ST. PETERSBURG — The Dr. Carter G. Woodson African American Museum is getting a new lease on life.
Mayor Rick Kriseman announced Tues., March 10 the city’s effort to preserve the Midtown landmark by purchasing the museum’s property from the St. Petersburg Housing Authority (SPHA), which can no longer afford to keep it. Officials of the housing authority voted in January to put the building on the market, placing the museum’s future in jeopardy.
This announcement came as a relief to many who view the museum, located at 2240 Ninth Ave. S., as an integral part of not only the neighborhood’s but of the city’s cultural landscape.
The intense standoff between the museum’s board and the SPHA started around 10 months ago when Terri Lipsey-Scott, chair of the museum said they were blindsided by St. Petersburg College’s (SPC) proposal to take over the museum at a SPHA monthly meeting.
SPC said they were approached by the housing authority to take over the museum and backed down once the controversy ensued.
Since then the embattled board has thwarted ever effort thrown at them to discredit the museum. When Darrell Irions, St. Petersburg Housing Authority’s chief executive officer, said the current museum administration has never met the museum’s original objective of being a fully functional African-American museum, and that it’s no more than a social club, the board countered with a list of events including exhibits, lectures and book signings.
When the board was accused of having irregularities in their finances, they disproved the accusation by showing a letter from their CPA explaining that they have sound financial practices.
When the SPHA voted to sell the building in January, the museum was given six months to vacate the property. Since then the U.S. Department of Housing and Urban Development told the SPHA and city officials that the property must remain a museum no matter who owns it.

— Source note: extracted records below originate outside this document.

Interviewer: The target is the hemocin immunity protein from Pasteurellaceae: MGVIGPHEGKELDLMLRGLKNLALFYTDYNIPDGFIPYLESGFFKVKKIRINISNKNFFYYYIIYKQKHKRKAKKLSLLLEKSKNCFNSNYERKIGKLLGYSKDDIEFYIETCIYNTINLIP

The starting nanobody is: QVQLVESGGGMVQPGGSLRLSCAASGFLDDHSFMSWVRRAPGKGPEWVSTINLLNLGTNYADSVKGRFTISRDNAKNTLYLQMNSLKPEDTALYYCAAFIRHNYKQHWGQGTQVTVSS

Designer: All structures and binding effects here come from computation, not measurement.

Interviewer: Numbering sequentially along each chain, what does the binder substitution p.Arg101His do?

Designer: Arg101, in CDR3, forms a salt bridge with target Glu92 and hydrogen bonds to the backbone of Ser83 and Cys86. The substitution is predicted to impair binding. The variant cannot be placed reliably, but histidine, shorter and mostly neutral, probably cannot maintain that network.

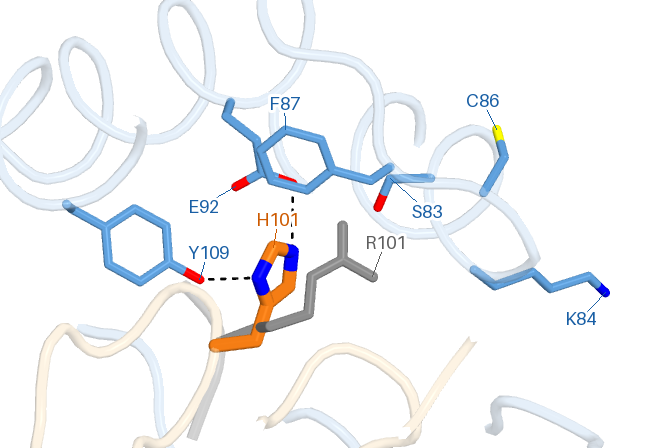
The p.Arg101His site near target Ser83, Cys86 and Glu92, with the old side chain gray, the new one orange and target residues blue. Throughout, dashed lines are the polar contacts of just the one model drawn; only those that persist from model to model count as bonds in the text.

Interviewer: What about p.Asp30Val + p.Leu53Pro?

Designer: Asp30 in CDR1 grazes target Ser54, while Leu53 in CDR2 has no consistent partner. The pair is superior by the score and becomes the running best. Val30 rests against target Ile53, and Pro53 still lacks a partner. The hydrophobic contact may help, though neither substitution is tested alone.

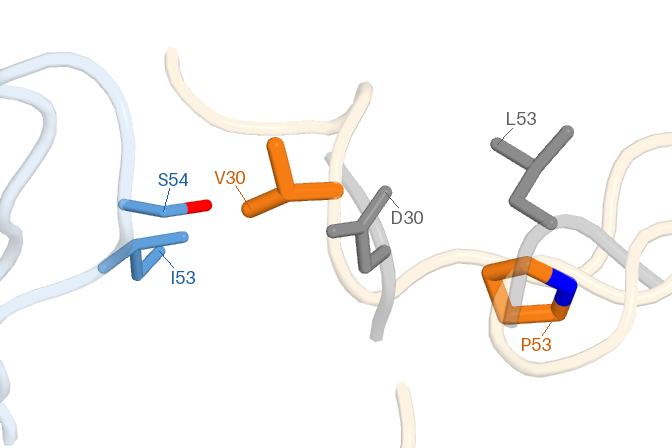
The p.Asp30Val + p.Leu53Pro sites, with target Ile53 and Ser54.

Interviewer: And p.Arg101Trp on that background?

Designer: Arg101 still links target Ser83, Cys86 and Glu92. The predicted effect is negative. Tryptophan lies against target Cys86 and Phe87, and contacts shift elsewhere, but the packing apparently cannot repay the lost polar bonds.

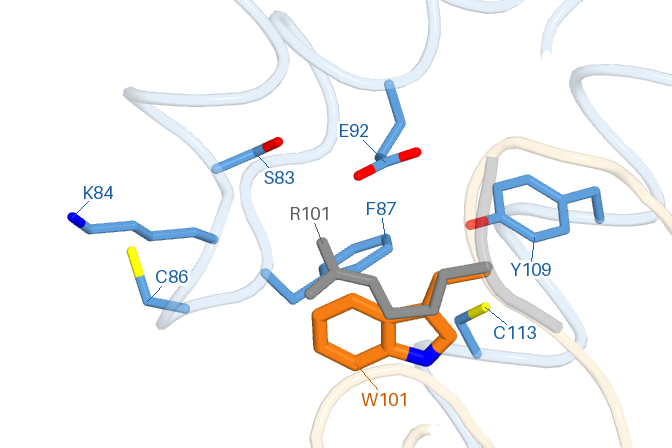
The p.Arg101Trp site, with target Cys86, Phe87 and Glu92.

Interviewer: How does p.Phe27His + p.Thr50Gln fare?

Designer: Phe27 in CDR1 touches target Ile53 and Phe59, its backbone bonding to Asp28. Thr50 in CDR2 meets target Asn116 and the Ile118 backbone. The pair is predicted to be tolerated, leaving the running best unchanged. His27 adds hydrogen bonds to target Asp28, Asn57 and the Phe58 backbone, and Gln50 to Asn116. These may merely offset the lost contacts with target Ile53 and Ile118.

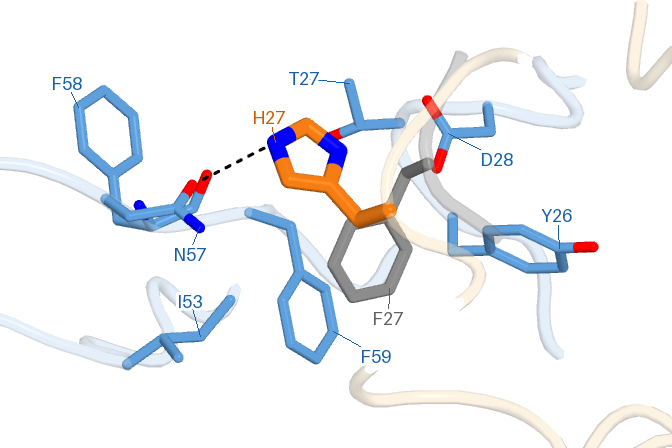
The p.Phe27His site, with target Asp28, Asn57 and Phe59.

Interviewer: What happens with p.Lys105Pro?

“The Dr. Carter G. Woodson African American History Museum is not only an important cultural asset in this city,” said Kriseman, addressing the crowd of council members, community leaders and residents, “but is also an important historical asset to this community. And as such, this city has a keen interest on making sure that it not only survives, but thrives.”
When the mayor announced that the city would take the necessary steps to begin purchasing the building, shouts of “Hallelujah!” and “Thank you!” erupted from the crowd, amidst spirited applause.

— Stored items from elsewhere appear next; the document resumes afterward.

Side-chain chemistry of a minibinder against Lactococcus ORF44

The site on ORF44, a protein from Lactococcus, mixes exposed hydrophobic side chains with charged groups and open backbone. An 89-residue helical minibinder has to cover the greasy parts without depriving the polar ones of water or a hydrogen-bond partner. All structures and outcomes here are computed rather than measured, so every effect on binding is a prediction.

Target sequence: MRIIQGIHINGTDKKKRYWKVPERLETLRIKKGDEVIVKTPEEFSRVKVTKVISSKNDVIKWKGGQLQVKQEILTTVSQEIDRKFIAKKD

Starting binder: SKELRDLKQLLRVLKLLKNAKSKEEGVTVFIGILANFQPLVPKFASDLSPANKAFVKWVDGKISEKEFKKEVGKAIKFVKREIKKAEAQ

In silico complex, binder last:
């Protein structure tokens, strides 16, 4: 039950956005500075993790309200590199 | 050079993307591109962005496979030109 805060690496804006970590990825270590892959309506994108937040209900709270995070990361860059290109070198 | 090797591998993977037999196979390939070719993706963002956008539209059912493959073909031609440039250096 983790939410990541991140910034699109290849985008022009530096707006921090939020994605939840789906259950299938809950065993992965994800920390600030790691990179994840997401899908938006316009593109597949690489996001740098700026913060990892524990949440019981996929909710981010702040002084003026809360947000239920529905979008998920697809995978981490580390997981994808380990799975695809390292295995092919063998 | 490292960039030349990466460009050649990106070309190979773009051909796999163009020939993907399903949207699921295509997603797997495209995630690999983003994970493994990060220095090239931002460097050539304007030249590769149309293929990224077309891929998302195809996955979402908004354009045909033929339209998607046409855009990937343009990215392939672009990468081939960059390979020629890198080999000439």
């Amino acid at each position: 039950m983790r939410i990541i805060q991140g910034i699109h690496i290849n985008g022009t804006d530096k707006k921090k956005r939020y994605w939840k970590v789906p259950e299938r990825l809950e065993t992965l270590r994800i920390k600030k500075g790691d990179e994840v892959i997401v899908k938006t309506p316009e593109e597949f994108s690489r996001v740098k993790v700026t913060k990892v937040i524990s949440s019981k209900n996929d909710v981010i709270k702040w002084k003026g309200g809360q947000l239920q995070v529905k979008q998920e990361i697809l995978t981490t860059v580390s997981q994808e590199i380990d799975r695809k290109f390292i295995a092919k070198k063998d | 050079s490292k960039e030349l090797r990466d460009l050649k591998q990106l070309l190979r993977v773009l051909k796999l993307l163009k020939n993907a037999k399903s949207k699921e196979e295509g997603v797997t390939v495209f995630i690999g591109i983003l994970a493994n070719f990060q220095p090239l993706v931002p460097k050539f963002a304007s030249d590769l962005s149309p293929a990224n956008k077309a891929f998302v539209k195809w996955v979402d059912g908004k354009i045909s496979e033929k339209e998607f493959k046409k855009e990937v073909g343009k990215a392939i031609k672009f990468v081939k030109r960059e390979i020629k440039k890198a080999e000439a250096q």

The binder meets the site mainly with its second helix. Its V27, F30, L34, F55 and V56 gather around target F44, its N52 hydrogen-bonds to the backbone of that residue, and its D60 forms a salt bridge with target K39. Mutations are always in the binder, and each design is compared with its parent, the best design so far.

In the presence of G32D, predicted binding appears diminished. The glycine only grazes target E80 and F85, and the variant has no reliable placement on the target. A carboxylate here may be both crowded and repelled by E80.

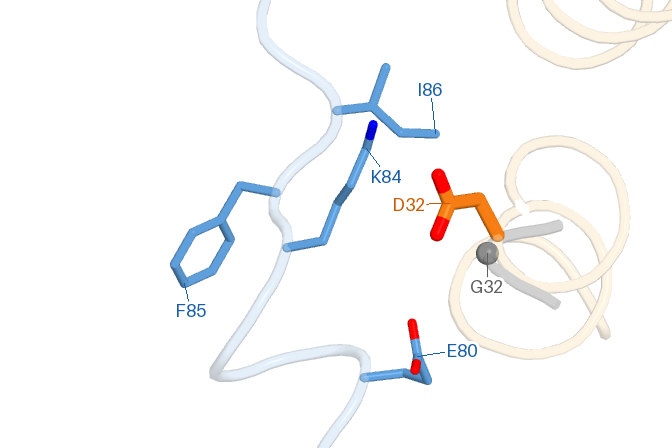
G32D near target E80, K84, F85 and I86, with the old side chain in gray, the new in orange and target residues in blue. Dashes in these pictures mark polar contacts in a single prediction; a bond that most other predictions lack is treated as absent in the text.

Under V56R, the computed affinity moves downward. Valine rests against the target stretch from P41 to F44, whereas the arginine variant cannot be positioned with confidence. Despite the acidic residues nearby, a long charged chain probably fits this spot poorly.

Kriseman explained that the city owning a building that house a cultural asset is not unfamiliar territory, as it owns the buildings that house the St. Petersburg Museum of History, the Great Explorations Museum and the Mahaffey Theater. And like all of those, Kriseman said, the Woodson is vitally important to our culture and our quality of life.

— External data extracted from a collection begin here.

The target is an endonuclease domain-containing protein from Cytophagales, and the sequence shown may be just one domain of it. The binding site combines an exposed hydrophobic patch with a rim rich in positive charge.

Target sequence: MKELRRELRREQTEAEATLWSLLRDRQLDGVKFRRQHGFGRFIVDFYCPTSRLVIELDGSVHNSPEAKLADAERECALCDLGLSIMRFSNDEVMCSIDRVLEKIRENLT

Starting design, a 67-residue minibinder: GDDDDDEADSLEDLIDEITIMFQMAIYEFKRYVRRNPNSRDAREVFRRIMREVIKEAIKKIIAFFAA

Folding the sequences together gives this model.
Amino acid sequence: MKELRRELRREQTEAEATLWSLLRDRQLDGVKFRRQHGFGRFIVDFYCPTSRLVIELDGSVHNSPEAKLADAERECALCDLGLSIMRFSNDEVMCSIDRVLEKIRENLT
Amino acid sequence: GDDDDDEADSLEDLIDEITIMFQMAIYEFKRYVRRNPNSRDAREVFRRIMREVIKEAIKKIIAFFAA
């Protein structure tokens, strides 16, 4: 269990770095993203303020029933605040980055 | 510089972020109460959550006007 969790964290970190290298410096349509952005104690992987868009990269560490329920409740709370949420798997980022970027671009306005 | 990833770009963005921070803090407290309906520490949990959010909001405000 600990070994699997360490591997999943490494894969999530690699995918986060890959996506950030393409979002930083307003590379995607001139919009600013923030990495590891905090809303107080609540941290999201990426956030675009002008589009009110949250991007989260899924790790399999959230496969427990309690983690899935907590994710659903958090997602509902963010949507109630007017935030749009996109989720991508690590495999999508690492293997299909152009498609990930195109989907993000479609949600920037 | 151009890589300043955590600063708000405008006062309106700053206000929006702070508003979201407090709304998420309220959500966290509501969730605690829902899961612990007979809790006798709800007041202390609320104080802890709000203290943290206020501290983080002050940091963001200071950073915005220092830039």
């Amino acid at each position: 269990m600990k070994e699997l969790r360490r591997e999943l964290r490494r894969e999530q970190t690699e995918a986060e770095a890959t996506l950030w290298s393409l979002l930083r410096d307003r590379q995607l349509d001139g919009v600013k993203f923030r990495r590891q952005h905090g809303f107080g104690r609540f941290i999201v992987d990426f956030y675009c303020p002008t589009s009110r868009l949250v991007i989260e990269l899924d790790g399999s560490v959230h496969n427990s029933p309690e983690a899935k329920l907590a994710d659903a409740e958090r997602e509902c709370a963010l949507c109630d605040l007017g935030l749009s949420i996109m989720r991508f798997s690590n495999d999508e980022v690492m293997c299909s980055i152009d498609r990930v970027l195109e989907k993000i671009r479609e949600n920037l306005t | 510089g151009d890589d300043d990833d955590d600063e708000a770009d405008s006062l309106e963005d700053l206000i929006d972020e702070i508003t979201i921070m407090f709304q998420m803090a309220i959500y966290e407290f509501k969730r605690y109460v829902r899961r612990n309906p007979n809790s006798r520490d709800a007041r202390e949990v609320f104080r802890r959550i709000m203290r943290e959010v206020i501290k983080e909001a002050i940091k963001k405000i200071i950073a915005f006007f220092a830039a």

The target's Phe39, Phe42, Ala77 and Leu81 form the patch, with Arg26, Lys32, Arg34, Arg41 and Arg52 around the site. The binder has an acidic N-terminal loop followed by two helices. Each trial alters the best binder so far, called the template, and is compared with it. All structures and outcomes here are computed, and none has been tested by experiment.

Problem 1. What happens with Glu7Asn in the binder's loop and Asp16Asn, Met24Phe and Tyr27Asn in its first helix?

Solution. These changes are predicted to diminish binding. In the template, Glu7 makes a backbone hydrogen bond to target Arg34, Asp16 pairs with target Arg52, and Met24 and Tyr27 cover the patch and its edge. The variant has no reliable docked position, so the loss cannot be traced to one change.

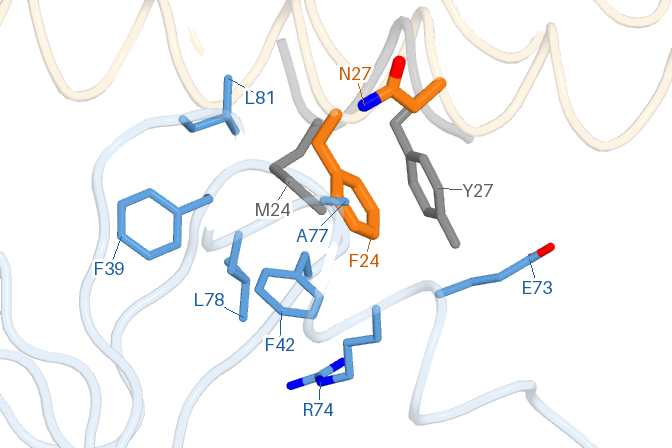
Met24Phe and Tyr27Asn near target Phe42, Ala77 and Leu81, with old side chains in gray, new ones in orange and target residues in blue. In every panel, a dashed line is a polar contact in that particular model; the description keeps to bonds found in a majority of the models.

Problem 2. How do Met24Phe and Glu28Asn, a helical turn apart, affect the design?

It’s important to note that this announcement represents only the first step, the mayor cautioned, explaining that the city will need to conduct an appraisal of the building, identify and finalize the funding source and discuss a lease agreement with the museum board.
Lipsey-Scott expressed some concern about the looming vacate date.
“We’re hopeful that the St. Petersburg Housing Authority will revisit that vote or at least bring it back to the table to consider extending our lease date. We’re still faced with a July 15 vacate date. That hasn’t changed,” Scott said, adding that this impairs the museum board considerably since it is trying to focus on programming.
Referring to the housing authority’s controversial vote to terminate the lease, Irions explained that the SPHA never aimed to shut down the Woodson, adding that the museum itself can operate out of any building. He expressed enthusiasm now that the city will make plans to purchase the property, though there is no timetable yet.
“I am actually very thrilled!” Irions said. “You know, we don’t have the money to continue to support the maintenance because our monies keep getting cut, every dollar counts. I’m just happy. This came faster than I thought.”
He explained that a big reason the SPHA voted to sell the building was because it needed the money from the proceeds to build Wounded Warrior housing.
“We’ve got to get that done,” he said. “Our veterans, they need it. And there’s a lot of veterans that come back, they don’t have the money, they don’t have the ability to afford regular housing.”
Kriseman warned that there is a lot of work to do and it will not happen overnight.
“This process remains true to our vision,” the mayor said. “The strategy for success in our urban areas is not about closing doors, it’s about keeping them open.”
Since the Board of Commissioners set the July 15 vacate date for the museum, they will have to decide whether to push it back or not.
“From my perceptive,” said Irions, “I want to see where these negotiations go with the city. How serious are they, how committed are they to making this happen. And if they are, then I think that as the CEO I can make a request of the board. As of today they have not authorized me to extend anything. The July 15 date is still in place.”